Sunday, 31 July 2011

The Shy Boy


The shy boy is writing an advertisement which he will put in the newspaper. He will write in the personal column. He has been thinking about a girl and about the advertisement for a long time. When he'd met her she'd come away from her seventeenth-birthday lunch she'd said; now she was out looking for a badge. 

Would she read the personal column? He always read it. Worried, he stroked his first, soft, infant moustache with his damp thumb. She had been sitting on a bench, opposite him, in the park, then had come over to his own bench and asked the time and looked into his eyes, interested in him or so he'd thought; she'd said she was supposed to meet someone who was late now - she'd looked up and down the path to show him her frustration - and she'd touched his arm then pushed him away playfully. He'd tried to make her talk (he'd read somewhere that people like you to make them talk about themselves) and she'd stayed for half an hour, then finally before she'd left, she accepted from him a badge which had been attached to the lapel of his blazer, allowing him to pin it on her breast. The girl had been in his mind at some point in every hour of every day for seven months now. Today he will at last risk rejection, find her, and ask her to be his partner in life.

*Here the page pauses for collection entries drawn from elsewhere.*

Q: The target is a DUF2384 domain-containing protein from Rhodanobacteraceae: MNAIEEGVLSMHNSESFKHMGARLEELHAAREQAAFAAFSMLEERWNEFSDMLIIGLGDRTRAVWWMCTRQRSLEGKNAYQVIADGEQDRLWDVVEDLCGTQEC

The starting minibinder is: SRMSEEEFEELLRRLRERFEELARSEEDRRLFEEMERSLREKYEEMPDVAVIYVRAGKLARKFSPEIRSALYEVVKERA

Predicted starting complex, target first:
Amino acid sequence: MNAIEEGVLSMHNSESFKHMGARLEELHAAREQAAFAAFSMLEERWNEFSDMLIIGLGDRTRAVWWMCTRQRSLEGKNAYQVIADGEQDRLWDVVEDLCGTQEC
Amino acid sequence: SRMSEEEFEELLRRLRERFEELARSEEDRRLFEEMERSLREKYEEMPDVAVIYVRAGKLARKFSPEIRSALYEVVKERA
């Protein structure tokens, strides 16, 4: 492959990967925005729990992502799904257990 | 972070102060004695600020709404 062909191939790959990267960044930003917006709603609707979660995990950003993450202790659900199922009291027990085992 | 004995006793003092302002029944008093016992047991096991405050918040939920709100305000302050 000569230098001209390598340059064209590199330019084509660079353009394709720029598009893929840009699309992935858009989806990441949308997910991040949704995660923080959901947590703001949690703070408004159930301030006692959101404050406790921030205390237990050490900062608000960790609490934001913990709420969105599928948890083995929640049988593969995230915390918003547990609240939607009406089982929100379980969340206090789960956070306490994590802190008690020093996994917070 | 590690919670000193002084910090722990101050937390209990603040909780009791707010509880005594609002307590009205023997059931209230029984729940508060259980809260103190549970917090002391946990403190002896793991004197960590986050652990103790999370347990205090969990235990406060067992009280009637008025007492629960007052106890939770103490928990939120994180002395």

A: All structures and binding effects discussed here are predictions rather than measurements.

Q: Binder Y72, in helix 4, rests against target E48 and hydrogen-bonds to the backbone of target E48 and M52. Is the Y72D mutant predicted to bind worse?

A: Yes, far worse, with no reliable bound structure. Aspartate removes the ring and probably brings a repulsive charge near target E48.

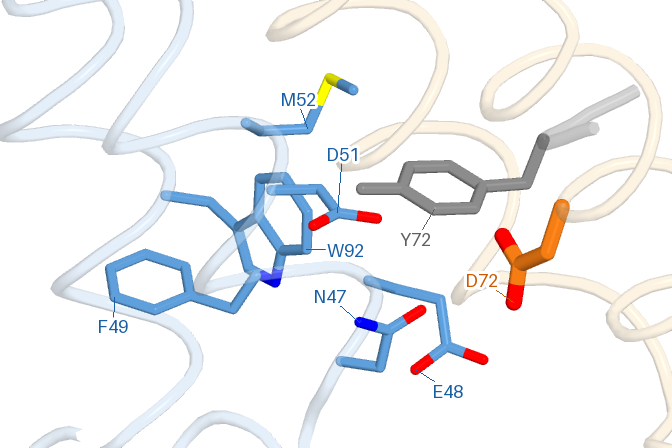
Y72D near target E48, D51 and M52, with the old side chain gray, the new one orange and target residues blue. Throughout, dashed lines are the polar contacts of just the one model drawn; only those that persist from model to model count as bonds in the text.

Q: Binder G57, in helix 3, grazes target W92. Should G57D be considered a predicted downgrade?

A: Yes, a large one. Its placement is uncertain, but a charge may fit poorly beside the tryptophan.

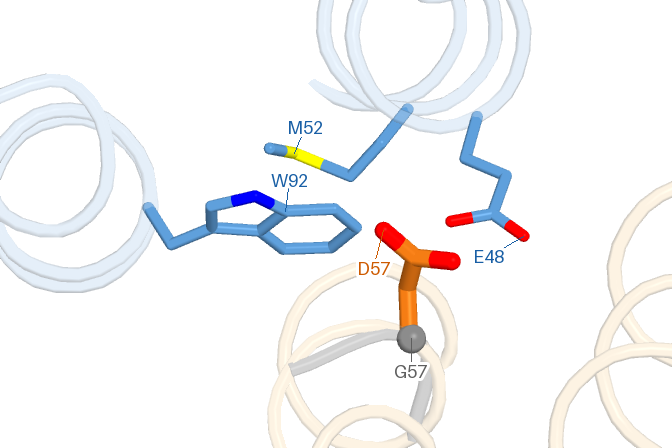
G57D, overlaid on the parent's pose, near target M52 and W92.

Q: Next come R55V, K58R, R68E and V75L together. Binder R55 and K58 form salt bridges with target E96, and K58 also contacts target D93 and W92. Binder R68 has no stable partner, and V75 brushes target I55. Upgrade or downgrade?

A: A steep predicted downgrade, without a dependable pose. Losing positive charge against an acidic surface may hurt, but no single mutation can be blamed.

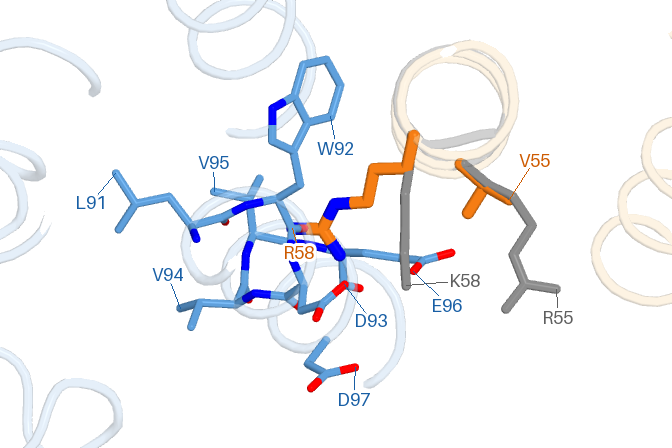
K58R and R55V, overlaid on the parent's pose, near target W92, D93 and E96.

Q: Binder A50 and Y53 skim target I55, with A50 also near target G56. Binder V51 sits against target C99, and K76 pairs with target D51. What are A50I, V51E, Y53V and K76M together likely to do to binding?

The naked girl, her lover having given his final pant and dropped away from her sliding off her flank, straight away picks up the newspaper and, after yawning and blowing out her cheeks, suddenly arches her belly and hoots with laughter which makes the boy at her feet, start. She sits up and flourishes the advertisement above her head. She'll scamper across the road and tell her best friend about the dull boy who'd wanted her in the park, just as soon as she can get a long T-shirt on.